Certaines opérations de maintien de l'ordre sont plus difficiles que d'autres, compte tenu de l'intensité croissante de la violence dans certaines zones. Percevez-vous alors une tension psychologique au sein de vos unités avant leur entrée en mission, par exemple à Sivens ou à Notre-Dame-des-Landes ? Pouvez-vous être conduits à faire des choix dans la mobilisation de certains personnels ?
Le responsable du groupe opérationnel, avez-vous rappelé, décide en lien avec l'autorité civile ; mais un groupe est par définition composé d'individus. Si l'un d'eux vous paraît flancher, pouvez-vous aller jusqu'à l'écarter des opérations, au moins provisoirement ?
Commandant Éric Le Mabec. Une unité de CRS réunit des hommes qui, au-delà de leurs missions ponctuelles de maintien de l'ordre, vivent ensemble deux cents jours par an. La cohésion entre eux dépasse donc le cadre professionnel ; elle nous aide pour constituer des groupes sur la base de compétences techniques, mais aussi par affinités. Des liens d'amitié contribuent aussi, d'ailleurs, à la reconnaissance du lien hiérarchique.
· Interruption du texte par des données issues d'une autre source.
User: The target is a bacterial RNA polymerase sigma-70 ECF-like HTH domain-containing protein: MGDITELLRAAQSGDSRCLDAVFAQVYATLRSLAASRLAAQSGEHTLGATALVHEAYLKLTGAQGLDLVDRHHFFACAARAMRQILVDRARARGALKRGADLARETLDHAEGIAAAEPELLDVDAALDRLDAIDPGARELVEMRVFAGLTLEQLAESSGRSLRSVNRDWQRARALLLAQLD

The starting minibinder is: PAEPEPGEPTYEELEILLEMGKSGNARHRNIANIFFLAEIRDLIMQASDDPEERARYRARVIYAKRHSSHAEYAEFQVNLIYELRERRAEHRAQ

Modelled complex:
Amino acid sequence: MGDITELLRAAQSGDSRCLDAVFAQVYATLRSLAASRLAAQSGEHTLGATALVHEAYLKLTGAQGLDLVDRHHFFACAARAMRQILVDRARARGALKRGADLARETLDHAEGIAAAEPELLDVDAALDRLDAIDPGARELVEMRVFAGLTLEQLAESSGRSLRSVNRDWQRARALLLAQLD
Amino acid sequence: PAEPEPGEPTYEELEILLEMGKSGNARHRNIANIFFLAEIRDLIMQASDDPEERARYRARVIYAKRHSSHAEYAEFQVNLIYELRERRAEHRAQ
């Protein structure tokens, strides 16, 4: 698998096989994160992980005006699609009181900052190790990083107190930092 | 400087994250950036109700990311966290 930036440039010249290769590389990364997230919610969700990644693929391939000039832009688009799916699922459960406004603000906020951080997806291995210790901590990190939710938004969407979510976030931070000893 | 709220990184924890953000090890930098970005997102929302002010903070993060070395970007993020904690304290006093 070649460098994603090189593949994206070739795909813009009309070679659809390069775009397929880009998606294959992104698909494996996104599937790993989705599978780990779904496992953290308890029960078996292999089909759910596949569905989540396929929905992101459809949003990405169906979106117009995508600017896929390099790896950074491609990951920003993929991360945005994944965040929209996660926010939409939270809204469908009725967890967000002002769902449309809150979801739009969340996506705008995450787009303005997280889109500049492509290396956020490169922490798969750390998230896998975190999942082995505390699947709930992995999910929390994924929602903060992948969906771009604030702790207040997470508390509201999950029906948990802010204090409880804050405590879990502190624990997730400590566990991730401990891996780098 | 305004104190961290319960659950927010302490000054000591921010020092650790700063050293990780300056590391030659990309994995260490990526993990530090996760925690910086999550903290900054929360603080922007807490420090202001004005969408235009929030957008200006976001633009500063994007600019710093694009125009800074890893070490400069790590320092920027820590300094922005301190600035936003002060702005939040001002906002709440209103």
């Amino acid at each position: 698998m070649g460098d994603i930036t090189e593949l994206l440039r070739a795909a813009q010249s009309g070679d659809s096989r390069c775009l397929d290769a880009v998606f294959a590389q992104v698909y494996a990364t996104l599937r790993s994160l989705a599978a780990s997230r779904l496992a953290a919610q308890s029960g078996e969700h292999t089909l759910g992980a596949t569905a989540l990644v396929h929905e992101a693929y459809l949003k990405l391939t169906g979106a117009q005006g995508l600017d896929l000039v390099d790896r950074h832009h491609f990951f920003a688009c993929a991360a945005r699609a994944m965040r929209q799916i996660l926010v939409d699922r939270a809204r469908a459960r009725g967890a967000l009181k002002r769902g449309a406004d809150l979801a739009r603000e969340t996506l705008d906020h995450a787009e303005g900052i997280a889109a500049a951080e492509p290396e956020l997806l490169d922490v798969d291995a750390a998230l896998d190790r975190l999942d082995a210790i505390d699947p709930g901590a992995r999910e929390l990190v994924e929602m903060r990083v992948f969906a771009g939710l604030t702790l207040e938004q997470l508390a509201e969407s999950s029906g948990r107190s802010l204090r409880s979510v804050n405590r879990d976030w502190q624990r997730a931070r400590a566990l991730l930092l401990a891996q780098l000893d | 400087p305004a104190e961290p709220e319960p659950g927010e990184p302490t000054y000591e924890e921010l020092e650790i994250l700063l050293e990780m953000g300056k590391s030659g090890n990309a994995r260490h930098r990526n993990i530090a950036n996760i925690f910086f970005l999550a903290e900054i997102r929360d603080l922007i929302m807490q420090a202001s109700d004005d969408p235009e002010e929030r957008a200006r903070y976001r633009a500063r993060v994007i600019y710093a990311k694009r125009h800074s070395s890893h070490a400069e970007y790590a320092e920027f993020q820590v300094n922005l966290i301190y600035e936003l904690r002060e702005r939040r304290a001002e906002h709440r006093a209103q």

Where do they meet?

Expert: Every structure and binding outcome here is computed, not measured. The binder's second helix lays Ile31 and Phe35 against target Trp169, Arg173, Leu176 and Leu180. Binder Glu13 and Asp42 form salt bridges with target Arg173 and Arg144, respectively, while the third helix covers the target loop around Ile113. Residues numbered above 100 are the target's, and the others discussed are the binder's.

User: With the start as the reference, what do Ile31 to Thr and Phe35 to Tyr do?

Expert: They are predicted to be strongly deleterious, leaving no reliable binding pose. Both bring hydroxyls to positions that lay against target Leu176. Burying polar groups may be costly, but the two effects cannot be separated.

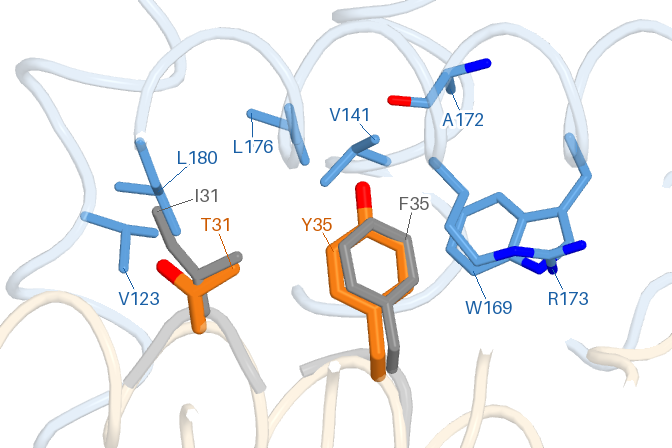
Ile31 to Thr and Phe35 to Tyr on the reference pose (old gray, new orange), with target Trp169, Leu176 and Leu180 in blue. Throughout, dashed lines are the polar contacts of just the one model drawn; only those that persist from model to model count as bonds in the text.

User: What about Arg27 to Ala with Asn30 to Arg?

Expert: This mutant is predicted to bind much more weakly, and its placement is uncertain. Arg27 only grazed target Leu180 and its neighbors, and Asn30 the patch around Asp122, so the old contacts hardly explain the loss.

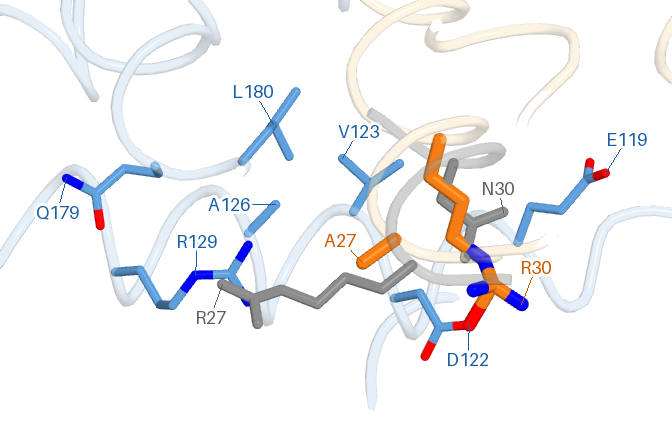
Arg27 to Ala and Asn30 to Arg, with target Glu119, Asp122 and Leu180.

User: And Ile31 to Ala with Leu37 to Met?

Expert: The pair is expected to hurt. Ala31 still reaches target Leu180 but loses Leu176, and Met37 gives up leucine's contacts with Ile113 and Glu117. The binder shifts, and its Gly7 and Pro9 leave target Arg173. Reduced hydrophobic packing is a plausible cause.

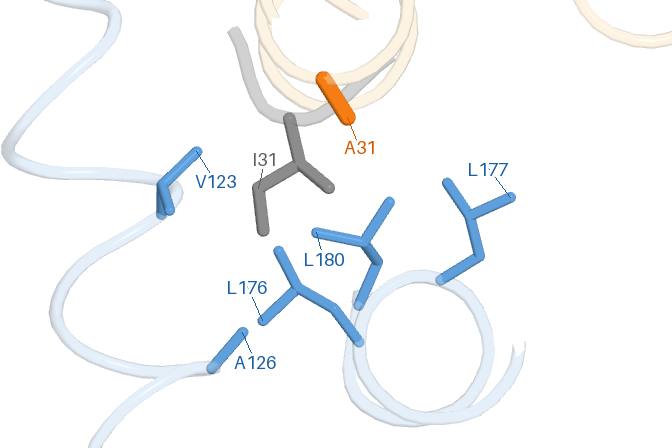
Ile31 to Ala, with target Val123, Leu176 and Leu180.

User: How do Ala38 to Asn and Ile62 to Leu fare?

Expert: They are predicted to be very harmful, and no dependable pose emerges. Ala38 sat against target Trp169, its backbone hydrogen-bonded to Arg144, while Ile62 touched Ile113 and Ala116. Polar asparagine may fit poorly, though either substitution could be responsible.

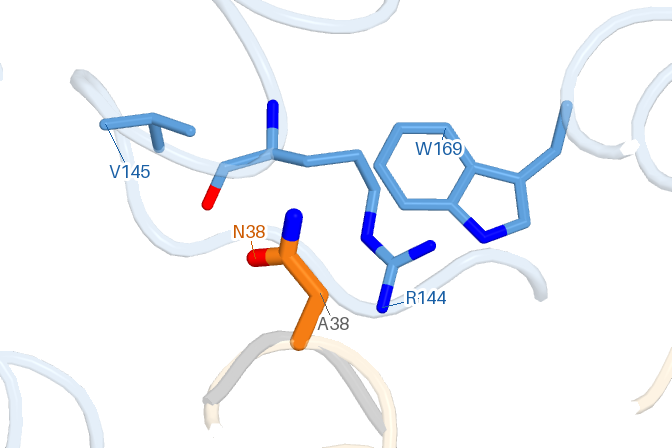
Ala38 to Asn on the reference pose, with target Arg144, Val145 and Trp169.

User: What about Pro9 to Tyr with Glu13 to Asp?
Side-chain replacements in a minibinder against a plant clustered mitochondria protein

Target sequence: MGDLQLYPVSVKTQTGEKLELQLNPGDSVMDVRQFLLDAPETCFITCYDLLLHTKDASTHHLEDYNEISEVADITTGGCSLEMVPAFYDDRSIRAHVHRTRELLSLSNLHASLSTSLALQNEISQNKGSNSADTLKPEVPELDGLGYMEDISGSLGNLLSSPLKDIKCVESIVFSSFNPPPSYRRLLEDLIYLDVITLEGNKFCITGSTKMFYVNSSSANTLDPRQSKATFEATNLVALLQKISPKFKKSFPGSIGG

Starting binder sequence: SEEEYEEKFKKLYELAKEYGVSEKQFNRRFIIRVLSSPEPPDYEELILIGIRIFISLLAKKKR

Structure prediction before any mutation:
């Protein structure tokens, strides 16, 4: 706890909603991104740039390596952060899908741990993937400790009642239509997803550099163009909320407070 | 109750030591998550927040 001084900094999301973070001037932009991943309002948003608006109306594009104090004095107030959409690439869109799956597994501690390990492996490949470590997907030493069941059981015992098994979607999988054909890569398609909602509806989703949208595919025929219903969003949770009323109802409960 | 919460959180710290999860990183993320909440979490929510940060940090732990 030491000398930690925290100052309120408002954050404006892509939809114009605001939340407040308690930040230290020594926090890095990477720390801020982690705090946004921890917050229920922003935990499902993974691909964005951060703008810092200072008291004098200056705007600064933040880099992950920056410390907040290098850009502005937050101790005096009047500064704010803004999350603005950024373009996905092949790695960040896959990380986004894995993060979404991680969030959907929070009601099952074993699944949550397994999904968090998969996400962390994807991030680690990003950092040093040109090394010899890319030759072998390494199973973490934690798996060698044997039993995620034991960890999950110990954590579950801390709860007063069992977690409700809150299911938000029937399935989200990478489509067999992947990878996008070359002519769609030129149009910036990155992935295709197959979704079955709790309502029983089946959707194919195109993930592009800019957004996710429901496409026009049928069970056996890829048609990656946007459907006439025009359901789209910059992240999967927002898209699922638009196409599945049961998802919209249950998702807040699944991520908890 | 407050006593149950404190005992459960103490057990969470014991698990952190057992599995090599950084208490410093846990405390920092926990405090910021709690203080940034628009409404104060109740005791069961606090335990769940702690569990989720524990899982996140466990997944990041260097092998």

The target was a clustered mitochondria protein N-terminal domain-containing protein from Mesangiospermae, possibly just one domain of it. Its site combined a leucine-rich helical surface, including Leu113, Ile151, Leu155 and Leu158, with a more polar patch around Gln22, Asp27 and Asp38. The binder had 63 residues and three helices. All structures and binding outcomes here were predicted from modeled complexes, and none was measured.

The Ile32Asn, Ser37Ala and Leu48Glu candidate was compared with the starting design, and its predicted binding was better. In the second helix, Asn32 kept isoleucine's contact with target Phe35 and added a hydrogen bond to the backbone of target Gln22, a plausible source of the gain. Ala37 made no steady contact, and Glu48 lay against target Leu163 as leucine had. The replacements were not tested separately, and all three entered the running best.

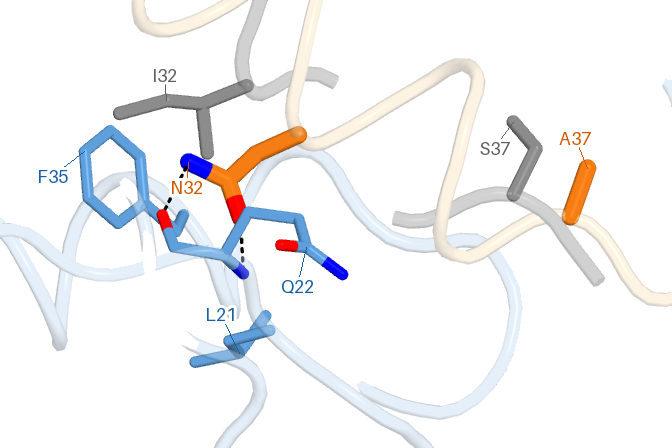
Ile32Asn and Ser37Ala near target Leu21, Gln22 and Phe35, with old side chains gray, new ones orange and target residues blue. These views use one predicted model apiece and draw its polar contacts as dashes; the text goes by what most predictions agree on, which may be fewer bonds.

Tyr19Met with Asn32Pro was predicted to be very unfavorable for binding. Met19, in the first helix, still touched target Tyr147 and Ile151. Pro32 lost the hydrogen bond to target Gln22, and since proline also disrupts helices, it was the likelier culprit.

Dans nos formations, nous rappelons aux fonctionnaires les conséquences judiciaires auxquelles les exposent des ripostes individuelles spontanées ; reste que, au cours de déplacements d'une durée moyenne de trois semaines, des défaillances individuelles peuvent intervenir, que nous nous efforçons de déceler en dehors des opérations. Notre système de relève permet aussi de remplacer des fonctionnaires sans porter atteinte au dispositif opérationnel. Si un responsable constate que l'un des fonctionnaires flanche, il décide alors de le mettre à l'abri pour préserver la sécurité de son groupe.